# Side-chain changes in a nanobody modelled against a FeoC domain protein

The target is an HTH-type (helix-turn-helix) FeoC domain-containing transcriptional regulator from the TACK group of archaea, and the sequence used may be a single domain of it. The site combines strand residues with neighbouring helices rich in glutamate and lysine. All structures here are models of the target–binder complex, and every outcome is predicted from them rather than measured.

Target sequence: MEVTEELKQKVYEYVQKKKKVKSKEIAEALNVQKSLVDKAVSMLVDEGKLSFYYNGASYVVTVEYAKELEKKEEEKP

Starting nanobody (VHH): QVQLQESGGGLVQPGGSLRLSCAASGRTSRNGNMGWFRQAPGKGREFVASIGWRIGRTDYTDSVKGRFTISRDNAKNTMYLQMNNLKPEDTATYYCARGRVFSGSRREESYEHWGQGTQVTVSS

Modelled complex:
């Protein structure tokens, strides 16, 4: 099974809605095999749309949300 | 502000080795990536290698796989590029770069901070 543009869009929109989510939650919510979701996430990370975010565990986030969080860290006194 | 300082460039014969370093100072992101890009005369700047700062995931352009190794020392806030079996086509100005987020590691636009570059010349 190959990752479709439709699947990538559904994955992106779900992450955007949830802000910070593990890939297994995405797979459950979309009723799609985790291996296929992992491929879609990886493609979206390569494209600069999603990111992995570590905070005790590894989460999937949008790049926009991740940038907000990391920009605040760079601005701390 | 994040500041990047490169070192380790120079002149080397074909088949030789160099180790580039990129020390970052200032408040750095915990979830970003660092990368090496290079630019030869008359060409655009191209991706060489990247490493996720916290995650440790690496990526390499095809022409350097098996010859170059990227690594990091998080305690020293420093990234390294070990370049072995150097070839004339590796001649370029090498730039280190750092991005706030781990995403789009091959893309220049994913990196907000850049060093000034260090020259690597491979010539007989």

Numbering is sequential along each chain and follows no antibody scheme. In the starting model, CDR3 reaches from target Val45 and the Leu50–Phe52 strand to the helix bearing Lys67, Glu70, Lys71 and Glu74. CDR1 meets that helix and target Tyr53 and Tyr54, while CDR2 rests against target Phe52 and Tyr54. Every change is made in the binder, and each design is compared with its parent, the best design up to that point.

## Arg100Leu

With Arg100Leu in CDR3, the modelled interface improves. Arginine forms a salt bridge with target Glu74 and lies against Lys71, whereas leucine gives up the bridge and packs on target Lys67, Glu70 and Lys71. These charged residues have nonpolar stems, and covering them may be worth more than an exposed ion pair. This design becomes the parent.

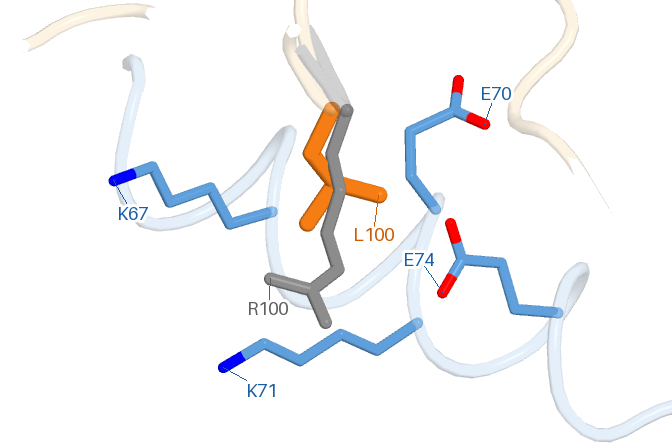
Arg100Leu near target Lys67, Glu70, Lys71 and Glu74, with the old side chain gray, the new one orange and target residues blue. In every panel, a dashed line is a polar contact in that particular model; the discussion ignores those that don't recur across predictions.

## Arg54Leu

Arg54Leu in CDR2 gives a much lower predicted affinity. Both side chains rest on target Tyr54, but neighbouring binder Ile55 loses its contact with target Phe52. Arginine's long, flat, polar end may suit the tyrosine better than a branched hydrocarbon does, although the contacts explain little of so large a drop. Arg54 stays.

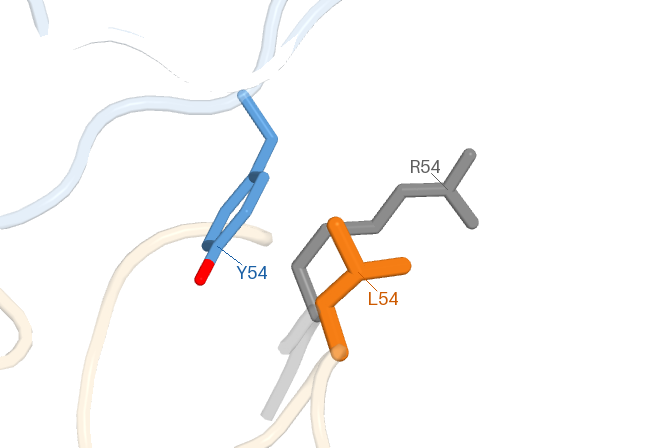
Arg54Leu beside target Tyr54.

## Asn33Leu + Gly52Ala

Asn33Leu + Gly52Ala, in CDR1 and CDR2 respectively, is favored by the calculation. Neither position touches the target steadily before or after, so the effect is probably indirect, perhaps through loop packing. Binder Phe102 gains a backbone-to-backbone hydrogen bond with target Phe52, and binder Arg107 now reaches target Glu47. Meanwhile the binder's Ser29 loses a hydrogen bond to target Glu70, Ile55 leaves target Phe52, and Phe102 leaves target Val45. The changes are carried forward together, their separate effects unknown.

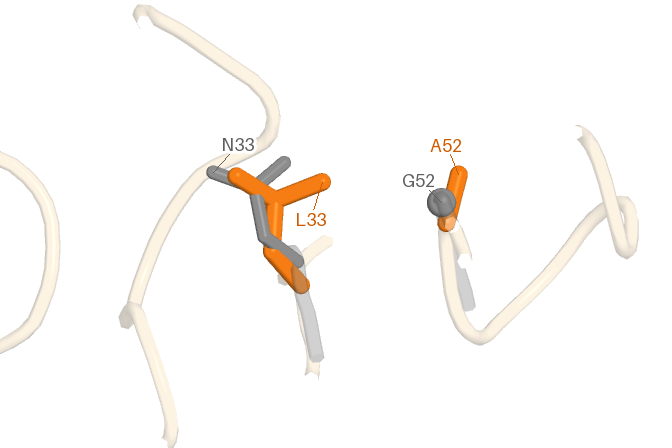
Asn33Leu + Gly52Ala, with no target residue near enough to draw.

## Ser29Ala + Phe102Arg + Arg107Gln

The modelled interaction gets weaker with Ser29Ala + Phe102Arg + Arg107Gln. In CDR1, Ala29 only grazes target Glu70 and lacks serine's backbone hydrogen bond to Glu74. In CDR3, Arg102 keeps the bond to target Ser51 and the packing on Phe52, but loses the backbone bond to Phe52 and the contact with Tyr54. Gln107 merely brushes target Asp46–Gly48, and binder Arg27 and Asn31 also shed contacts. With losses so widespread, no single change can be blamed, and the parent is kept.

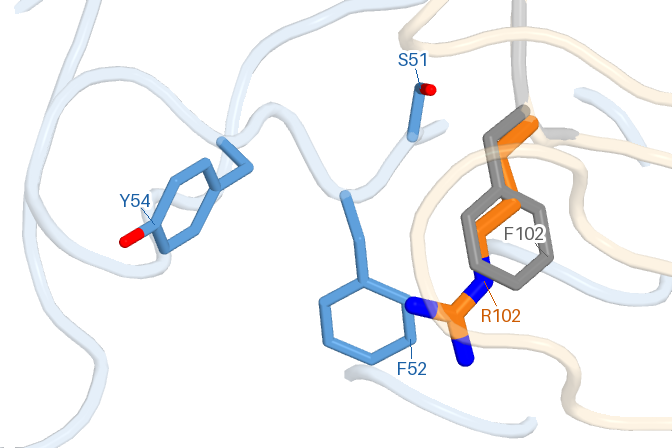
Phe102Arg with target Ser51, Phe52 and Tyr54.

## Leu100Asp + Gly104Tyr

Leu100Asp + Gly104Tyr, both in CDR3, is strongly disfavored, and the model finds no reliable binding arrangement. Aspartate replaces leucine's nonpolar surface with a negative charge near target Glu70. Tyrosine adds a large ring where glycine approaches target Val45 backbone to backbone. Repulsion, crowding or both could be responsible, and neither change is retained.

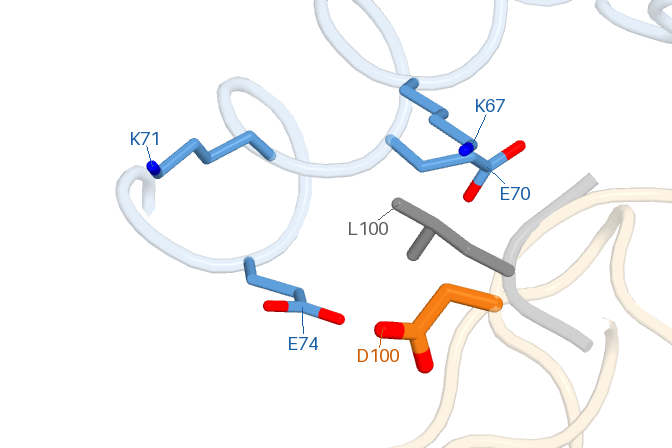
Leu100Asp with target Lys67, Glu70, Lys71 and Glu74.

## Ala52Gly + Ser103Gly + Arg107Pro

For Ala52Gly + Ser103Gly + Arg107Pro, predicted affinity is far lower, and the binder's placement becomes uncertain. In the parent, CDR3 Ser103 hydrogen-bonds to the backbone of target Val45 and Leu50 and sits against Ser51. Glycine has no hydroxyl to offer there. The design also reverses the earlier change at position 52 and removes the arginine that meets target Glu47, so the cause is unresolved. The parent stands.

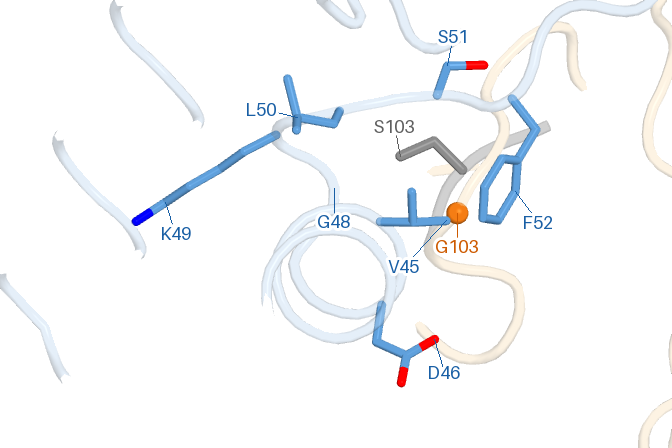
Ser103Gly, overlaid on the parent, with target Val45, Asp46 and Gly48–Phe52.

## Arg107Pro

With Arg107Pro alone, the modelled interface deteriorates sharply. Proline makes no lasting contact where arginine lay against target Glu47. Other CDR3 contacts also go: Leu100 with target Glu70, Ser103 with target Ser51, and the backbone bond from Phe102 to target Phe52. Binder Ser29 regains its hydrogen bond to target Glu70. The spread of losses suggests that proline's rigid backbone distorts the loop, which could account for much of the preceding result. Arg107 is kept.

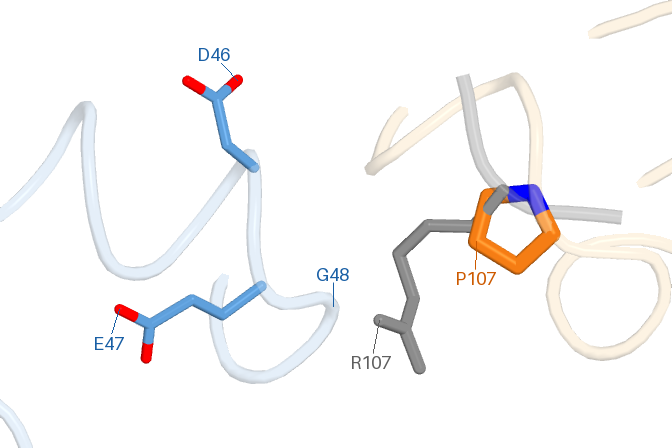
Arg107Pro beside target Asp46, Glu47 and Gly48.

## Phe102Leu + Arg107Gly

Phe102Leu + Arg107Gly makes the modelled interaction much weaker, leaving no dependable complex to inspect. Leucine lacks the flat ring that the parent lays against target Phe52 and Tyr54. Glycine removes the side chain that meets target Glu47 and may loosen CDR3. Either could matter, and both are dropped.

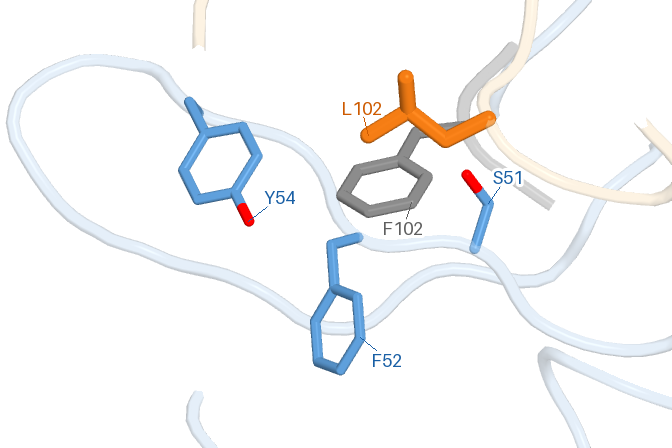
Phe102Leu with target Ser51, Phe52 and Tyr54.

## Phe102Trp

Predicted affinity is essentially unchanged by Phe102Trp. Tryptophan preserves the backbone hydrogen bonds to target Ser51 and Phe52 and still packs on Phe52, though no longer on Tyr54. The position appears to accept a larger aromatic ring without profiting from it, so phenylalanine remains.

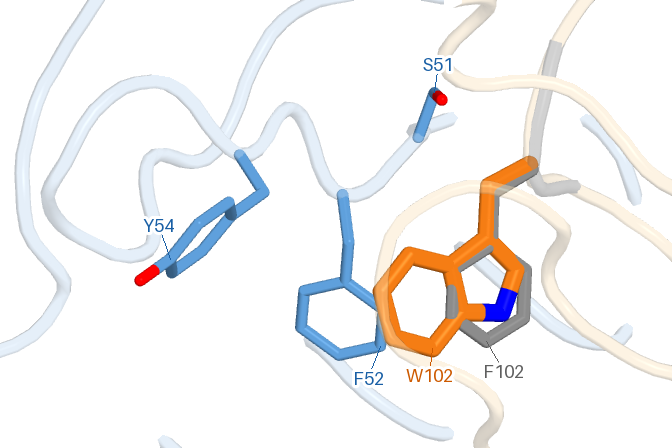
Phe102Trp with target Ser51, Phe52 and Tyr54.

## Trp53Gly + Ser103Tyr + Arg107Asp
::::
### WHAT NEEDS TO BE DONE
Whatever pictures the records hold, omit them; give again exactly the lines from the one containing "With Arg107Pro alone, the" through the one containing "## Phe102Leu + Arg107Gly".

### THE ANSWER
With Arg107Pro alone, the modelled interface deteriorates sharply. Proline makes no lasting contact where arginine lay against target Glu47. Other CDR3 contacts also go: Leu100 with target Glu70, Ser103 with target Ser51, and the backbone bond from Phe102 to target Phe52. Binder Ser29 regains its hydrogen bond to target Glu70. The spread of losses suggests that proline's rigid backbone distorts the loop, which could account for much of the preceding result. Arg107 is kept.

Arg107Pro beside target Asp46, Glu47 and Gly48.

## Phe102Leu + Arg107Gly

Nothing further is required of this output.